A September survey conducted by the Start Strong PA Campaign of 1,140 child care providers from across Pennsylvania showed that 92% of child care programs reported challenges in recruiting staff with 85% struggling with teacher shortages. Those shortages are leaving more than 3,000 unfilled positions statewide. Programs could serve an additional 25,320 children if they could recruit and retain the staff they need, and these numbers represent less than 18% of the total open registered programs in Pennsylvania.

“Right now, LifeSpan serves 800 children across three counties (Lehigh, Montgomery and Bucks),” said Nicole Fetherman, Director, LifeSpan. “But with 10–15 teaching positions perpetually unfilled, we could serve, at minimum, 100 more families tomorrow—if we had the staff.”

In the same September 2024 survey in Lehigh, Montgomery and Bucks County, 167 programs reported 471 unfilled jobs. If those positions weren’t vacant, the programs could serve 4,500 more children.

“We’ve had to close multiple rooms and downsize our program simply because we cannot find educators. Right now, we serve 120 children. But here’s the heartbreaking reality: We’re licensed for 350,” said Brie Rice, Program Specialist, JB’s Bright Beginnings. “It’s time for our elected officials to support us with funding specifically for teacher recruitment and retention. Our children, our families, and our workforce deserve nothing less.”

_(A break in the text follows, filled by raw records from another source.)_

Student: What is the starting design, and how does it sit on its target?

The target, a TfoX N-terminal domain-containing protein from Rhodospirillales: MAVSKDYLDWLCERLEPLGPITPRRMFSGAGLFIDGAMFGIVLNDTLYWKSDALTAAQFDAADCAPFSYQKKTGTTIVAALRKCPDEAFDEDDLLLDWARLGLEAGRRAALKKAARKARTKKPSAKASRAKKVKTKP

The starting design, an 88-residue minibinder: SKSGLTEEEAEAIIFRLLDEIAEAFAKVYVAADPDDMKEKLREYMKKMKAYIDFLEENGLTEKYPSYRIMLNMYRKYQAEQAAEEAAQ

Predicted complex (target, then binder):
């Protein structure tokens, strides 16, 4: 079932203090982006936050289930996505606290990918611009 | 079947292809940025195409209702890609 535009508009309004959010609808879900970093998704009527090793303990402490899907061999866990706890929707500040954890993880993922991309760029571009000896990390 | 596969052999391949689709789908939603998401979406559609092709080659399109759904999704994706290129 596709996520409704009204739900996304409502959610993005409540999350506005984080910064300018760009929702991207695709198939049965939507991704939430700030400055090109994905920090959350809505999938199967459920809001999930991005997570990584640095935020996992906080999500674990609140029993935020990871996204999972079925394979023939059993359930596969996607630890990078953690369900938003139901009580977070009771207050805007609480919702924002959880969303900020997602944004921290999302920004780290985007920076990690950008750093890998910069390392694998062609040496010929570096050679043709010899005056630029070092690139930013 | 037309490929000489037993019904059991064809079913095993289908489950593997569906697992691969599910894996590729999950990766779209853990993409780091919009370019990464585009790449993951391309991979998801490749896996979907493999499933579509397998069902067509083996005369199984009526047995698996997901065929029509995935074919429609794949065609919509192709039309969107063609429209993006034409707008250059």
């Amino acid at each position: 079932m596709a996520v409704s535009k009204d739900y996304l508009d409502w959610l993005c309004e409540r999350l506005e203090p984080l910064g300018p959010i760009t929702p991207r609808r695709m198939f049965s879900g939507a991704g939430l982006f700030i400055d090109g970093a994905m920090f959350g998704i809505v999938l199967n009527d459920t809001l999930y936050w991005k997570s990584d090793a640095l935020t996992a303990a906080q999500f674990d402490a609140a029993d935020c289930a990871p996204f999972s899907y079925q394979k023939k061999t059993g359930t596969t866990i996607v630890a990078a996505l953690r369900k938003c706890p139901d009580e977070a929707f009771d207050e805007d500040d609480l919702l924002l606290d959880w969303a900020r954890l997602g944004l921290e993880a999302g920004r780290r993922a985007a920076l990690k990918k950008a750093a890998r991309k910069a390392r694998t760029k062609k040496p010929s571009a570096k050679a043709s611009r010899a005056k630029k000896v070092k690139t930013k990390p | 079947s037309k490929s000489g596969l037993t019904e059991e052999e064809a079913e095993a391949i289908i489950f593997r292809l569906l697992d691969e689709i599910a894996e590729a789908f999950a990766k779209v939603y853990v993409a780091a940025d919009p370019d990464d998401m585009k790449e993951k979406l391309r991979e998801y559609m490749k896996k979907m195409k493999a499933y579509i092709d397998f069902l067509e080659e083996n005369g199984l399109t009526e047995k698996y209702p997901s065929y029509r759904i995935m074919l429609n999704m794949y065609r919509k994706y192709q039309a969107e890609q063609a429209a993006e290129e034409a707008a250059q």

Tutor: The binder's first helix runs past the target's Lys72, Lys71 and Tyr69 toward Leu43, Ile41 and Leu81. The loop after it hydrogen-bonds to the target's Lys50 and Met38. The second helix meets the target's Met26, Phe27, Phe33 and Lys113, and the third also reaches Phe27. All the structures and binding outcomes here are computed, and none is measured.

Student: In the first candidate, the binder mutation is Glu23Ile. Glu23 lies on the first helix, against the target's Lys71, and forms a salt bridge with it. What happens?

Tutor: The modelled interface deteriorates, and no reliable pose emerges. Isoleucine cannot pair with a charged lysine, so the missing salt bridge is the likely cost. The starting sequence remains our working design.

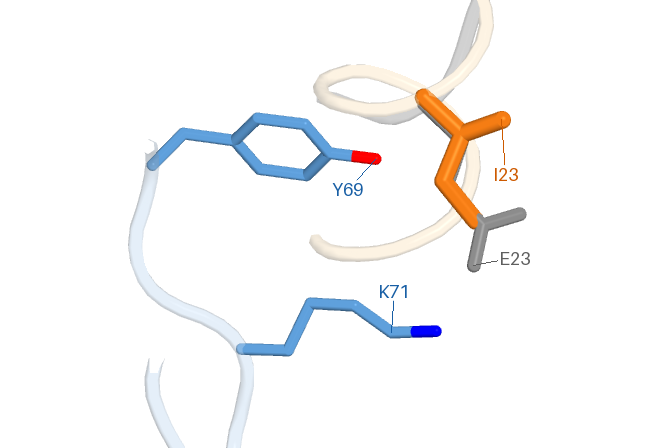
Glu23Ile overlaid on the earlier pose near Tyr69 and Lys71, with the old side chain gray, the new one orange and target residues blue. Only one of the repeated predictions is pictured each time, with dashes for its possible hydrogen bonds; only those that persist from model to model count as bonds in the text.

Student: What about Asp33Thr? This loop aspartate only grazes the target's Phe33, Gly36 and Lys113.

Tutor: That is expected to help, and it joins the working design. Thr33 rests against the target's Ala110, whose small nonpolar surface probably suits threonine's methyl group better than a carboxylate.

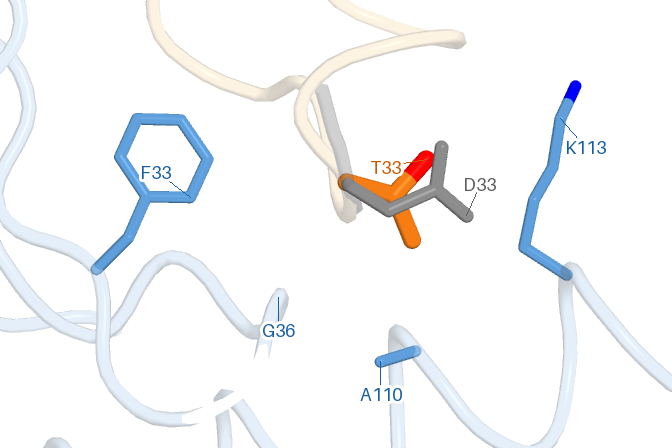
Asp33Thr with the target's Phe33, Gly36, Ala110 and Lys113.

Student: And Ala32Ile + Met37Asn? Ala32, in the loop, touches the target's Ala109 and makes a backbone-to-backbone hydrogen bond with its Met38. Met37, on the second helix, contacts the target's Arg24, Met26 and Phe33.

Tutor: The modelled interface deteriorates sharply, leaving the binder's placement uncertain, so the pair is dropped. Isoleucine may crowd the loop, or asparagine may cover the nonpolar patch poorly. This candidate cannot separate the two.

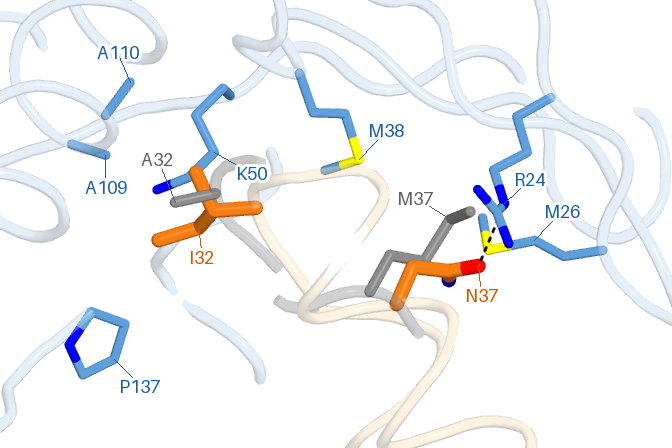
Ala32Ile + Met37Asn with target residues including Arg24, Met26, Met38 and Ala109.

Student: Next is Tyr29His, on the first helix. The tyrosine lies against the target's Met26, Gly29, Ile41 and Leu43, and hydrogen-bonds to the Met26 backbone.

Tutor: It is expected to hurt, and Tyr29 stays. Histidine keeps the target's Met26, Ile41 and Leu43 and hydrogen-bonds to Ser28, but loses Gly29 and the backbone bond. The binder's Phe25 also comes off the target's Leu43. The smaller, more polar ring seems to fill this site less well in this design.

Samantha Chivinski, Executive Vice President of the Schuylkill County Chamber of Commerce noted that Schuylkill County has experienced a 20 percent reduction in the number of child care providers since 2019. “In a recent parent survey conducted by our chamber, 63 percent of those parents reported being placed on a waiting list for child care. These waiting lists ranged from months up to three years,” said Chivinski.

Before founding the Norristown Chamber of Commerce and a regional logistics company, Kym Ramsey opened and operated two early learning centers in Montgomery County serving more than 1,200 children and employing over 200 early childhood educators. “The economics of child care simply do not allow providers, who are small business owners, to offer competitive wages while keeping tuition affordable for working families. With the child care sector averaging $15 per hour, we simply cannot compete with other sectors where jobs pay more than $20 per hour and don’t have the responsibility of shaping young minds,” said Ramsey.

Event participants presented new polling data showing overwhelming Pennsylvania voter support for early childhood care and education programs and increased state funding to strengthen and grow these services. The statewide poll, commissioned by the Early Learning PA Coalition and conducted by Susquehanna Polling and Research found that:

  • 98% of Pennsylvania voters have reached consensus that early childhood education is an important piece of what it takes to lead a healthy and productive life.
  • 83% support increasing state funding for child care teacher recruitment and retention.

Megan Gherrity, a parent and teacher from CrossPoint Early Learning Center in Dauphin County shared her daily struggle. “I wear two hats that feel impossible to balance most days: I’m not only a parent of two young children who rely on child care, I’m also a child care teacher. I know firsthand what’s at stake in this fight—not just as someone who depends on this system, but as someone who gives my all to it every single day,” stated Gherrity. “I didn’t become a teacher to get rich. I did it because I believe in the magic of early learning—the way a child’s eyes light up when they finally write their name, the trust in their voice when they whisper a secret. But magic doesn’t pay rent. Passion doesn’t cover health insurance. And no teacher should have to choose between the career they love and feeding their own children.”